■ **EXERCISE GOAL**
All of the data goes into your copy exactly as written. Images do not.

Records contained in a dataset

● ● ● ● ●

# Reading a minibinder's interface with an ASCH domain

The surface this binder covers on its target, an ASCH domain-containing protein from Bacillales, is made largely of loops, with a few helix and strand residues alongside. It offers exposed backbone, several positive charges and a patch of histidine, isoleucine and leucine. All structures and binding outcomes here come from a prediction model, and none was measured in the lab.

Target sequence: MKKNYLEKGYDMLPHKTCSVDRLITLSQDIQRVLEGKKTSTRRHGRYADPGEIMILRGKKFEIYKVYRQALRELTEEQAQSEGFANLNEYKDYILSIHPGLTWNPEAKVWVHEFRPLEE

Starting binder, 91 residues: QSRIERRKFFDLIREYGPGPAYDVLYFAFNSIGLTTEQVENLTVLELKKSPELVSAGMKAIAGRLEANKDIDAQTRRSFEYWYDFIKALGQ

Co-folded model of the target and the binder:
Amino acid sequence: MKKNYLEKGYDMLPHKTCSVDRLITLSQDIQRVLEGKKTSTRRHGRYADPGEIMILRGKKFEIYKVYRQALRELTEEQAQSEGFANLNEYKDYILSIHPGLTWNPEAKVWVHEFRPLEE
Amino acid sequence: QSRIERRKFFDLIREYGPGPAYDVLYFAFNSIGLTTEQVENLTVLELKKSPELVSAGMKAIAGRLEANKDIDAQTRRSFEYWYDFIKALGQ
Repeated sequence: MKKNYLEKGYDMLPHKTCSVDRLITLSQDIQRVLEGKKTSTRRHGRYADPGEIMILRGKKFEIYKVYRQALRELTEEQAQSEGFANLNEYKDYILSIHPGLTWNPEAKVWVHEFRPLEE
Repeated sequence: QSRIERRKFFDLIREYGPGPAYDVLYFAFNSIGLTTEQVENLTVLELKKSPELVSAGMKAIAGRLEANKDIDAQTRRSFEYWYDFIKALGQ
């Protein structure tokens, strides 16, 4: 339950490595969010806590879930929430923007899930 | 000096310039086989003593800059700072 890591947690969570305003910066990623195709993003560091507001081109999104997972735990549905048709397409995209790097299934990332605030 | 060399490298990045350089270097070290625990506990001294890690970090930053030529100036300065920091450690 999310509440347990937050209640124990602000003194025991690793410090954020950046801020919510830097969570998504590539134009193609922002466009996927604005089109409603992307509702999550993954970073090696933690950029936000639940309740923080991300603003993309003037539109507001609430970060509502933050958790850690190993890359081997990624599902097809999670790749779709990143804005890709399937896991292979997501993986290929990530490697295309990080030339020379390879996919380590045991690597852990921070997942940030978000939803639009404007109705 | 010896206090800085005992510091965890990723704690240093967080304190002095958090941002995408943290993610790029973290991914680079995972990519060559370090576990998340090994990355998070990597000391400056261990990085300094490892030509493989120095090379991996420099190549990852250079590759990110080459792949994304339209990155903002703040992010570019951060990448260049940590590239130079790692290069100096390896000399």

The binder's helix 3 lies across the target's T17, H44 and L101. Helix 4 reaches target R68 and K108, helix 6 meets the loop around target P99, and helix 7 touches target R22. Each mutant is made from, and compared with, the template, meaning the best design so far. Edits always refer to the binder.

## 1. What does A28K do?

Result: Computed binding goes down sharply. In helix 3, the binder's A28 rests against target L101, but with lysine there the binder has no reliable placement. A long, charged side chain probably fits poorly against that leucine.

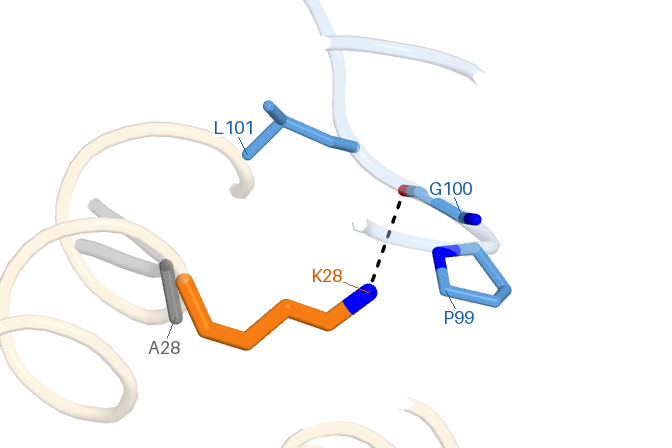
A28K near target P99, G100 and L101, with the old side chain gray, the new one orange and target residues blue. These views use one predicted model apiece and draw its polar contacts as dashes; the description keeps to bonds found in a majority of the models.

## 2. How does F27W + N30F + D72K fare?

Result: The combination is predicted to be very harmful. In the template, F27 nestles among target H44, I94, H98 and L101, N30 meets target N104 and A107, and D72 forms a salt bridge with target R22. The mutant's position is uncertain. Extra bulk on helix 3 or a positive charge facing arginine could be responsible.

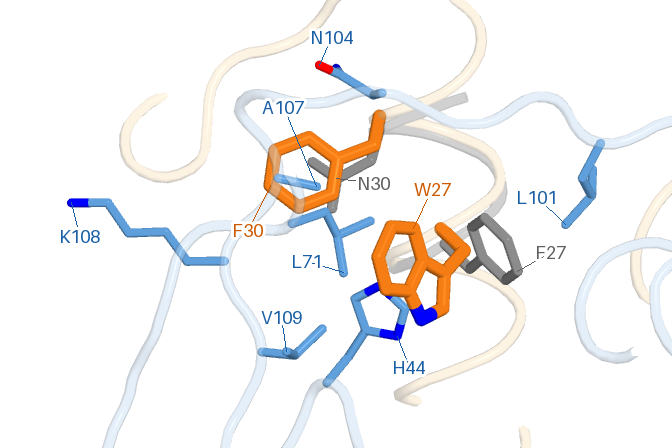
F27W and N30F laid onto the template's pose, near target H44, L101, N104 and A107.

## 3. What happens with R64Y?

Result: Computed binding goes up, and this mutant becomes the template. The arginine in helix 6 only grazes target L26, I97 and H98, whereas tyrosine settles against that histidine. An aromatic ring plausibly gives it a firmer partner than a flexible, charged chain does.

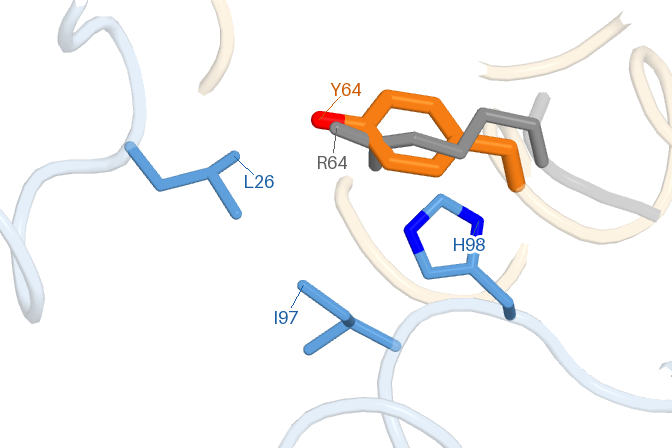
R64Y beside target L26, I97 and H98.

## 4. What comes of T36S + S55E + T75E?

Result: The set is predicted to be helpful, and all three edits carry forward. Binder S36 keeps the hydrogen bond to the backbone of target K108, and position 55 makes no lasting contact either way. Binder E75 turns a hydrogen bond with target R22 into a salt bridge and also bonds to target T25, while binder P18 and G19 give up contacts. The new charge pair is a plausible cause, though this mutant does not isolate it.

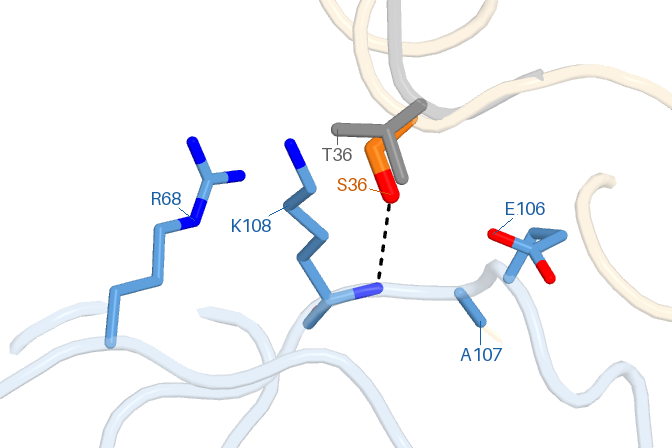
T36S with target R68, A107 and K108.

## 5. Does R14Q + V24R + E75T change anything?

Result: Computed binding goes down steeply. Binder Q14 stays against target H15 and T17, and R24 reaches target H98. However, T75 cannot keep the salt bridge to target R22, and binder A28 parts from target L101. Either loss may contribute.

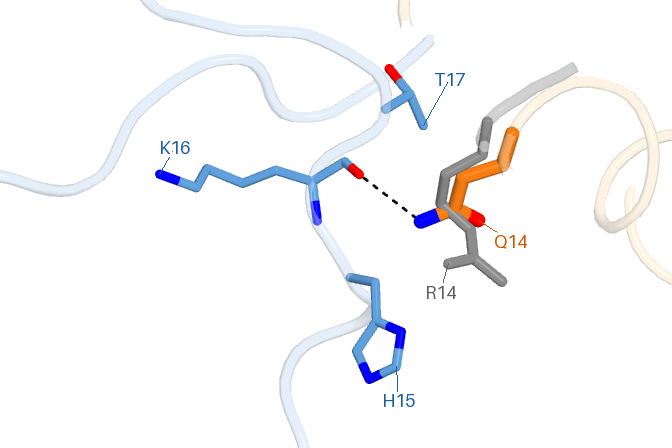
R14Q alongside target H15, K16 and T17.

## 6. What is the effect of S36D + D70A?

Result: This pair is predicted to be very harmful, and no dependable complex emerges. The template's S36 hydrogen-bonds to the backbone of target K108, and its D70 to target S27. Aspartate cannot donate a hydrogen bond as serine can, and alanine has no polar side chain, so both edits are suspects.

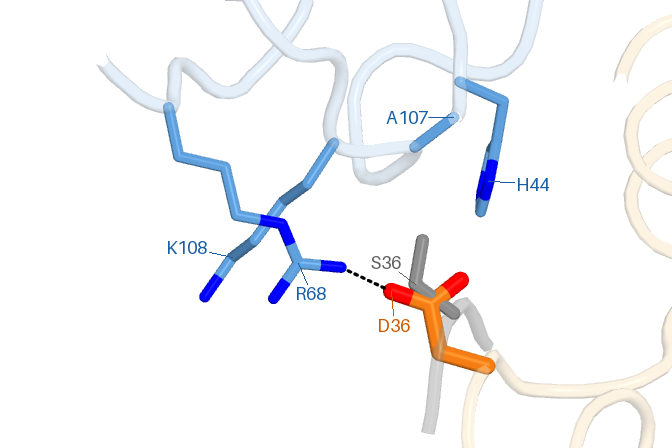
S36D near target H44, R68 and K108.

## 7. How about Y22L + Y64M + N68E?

● ● ● ● ●

■ **OUTPUT FOR THIS TASK**
# Reading a minibinder's interface with an ASCH domain

The surface this binder covers on its target, an ASCH domain-containing protein from Bacillales, is made largely of loops, with a few helix and strand residues alongside. It offers exposed backbone, several positive charges and a patch of histidine, isoleucine and leucine. All structures and binding outcomes here come from a prediction model, and none was measured in the lab.

Target sequence: MKKNYLEKGYDMLPHKTCSVDRLITLSQDIQRVLEGKKTSTRRHGRYADPGEIMILRGKKFEIYKVYRQALRELTEEQAQSEGFANLNEYKDYILSIHPGLTWNPEAKVWVHEFRPLEE

Starting binder, 91 residues: QSRIERRKFFDLIREYGPGPAYDVLYFAFNSIGLTTEQVENLTVLELKKSPELVSAGMKAIAGRLEANKDIDAQTRRSFEYWYDFIKALGQ

Co-folded model of the target and the binder:
Amino acid sequence: MKKNYLEKGYDMLPHKTCSVDRLITLSQDIQRVLEGKKTSTRRHGRYADPGEIMILRGKKFEIYKVYRQALRELTEEQAQSEGFANLNEYKDYILSIHPGLTWNPEAKVWVHEFRPLEE
Amino acid sequence: QSRIERRKFFDLIREYGPGPAYDVLYFAFNSIGLTTEQVENLTVLELKKSPELVSAGMKAIAGRLEANKDIDAQTRRSFEYWYDFIKALGQ
Repeated sequence: MKKNYLEKGYDMLPHKTCSVDRLITLSQDIQRVLEGKKTSTRRHGRYADPGEIMILRGKKFEIYKVYRQALRELTEEQAQSEGFANLNEYKDYILSIHPGLTWNPEAKVWVHEFRPLEE
Repeated sequence: QSRIERRKFFDLIREYGPGPAYDVLYFAFNSIGLTTEQVENLTVLELKKSPELVSAGMKAIAGRLEANKDIDAQTRRSFEYWYDFIKALGQ
């Protein structure tokens, strides 16, 4: 339950490595969010806590879930929430923007899930 | 000096310039086989003593800059700072 890591947690969570305003910066990623195709993003560091507001081109999104997972735990549905048709397409995209790097299934990332605030 | 060399490298990045350089270097070290625990506990001294890690970090930053030529100036300065920091450690 999310509440347990937050209640124990602000003194025991690793410090954020950046801020919510830097969570998504590539134009193609922002466009996927604005089109409603992307509702999550993954970073090696933690950029936000639940309740923080991300603003993309003037539109507001609430970060509502933050958790850690190993890359081997990624599902097809999670790749779709990143804005890709399937896991292979997501993986290929990530490697295309990080030339020379390879996919380590045991690597852990921070997942940030978000939803639009404007109705 | 010896206090800085005992510091965890990723704690240093967080304190002095958090941002995408943290993610790029973290991914680079995972990519060559370090576990998340090994990355998070990597000391400056261990990085300094490892030509493989120095090379991996420099190549990852250079590759990110080459792949994304339209990155903002703040992010570019951060990448260049940590590239130079790692290069100096390896000399």

The binder's helix 3 lies across the target's T17, H44 and L101. Helix 4 reaches target R68 and K108, helix 6 meets the loop around target P99, and helix 7 touches target R22. Each mutant is made from, and compared with, the template, meaning the best design so far. Edits always refer to the binder.

## 1. What does A28K do?

Result: Computed binding goes down sharply. In helix 3, the binder's A28 rests against target L101, but with lysine there the binder has no reliable placement. A long, charged side chain probably fits poorly against that leucine.

A28K near target P99, G100 and L101, with the old side chain gray, the new one orange and target residues blue. These views use one predicted model apiece and draw its polar contacts as dashes; the description keeps to bonds found in a majority of the models.

## 2. How does F27W + N30F + D72K fare?

Result: The combination is predicted to be very harmful. In the template, F27 nestles among target H44, I94, H98 and L101, N30 meets target N104 and A107, and D72 forms a salt bridge with target R22. The mutant's position is uncertain. Extra bulk on helix 3 or a positive charge facing arginine could be responsible.

F27W and N30F laid onto the template's pose, near target H44, L101, N104 and A107.

## 3. What happens with R64Y?

Result: Computed binding goes up, and this mutant becomes the template. The arginine in helix 6 only grazes target L26, I97 and H98, whereas tyrosine settles against that histidine. An aromatic ring plausibly gives it a firmer partner than a flexible, charged chain does.

R64Y beside target L26, I97 and H98.

## 4. What comes of T36S + S55E + T75E?

Result: The set is predicted to be helpful, and all three edits carry forward. Binder S36 keeps the hydrogen bond to the backbone of target K108, and position 55 makes no lasting contact either way. Binder E75 turns a hydrogen bond with target R22 into a salt bridge and also bonds to target T25, while binder P18 and G19 give up contacts. The new charge pair is a plausible cause, though this mutant does not isolate it.

T36S with target R68, A107 and K108.

## 5. Does R14Q + V24R + E75T change anything?

Result: Computed binding goes down steeply. Binder Q14 stays against target H15 and T17, and R24 reaches target H98. However, T75 cannot keep the salt bridge to target R22, and binder A28 parts from target L101. Either loss may contribute.

R14Q alongside target H15, K16 and T17.

## 6. What is the effect of S36D + D70A?

Result: This pair is predicted to be very harmful, and no dependable complex emerges. The template's S36 hydrogen-bonds to the backbone of target K108, and its D70 to target S27. Aspartate cannot donate a hydrogen bond as serine can, and alanine has no polar side chain, so both edits are suspects.

S36D near target H44, R68 and K108.

## 7. How about Y22L + Y64M + N68E?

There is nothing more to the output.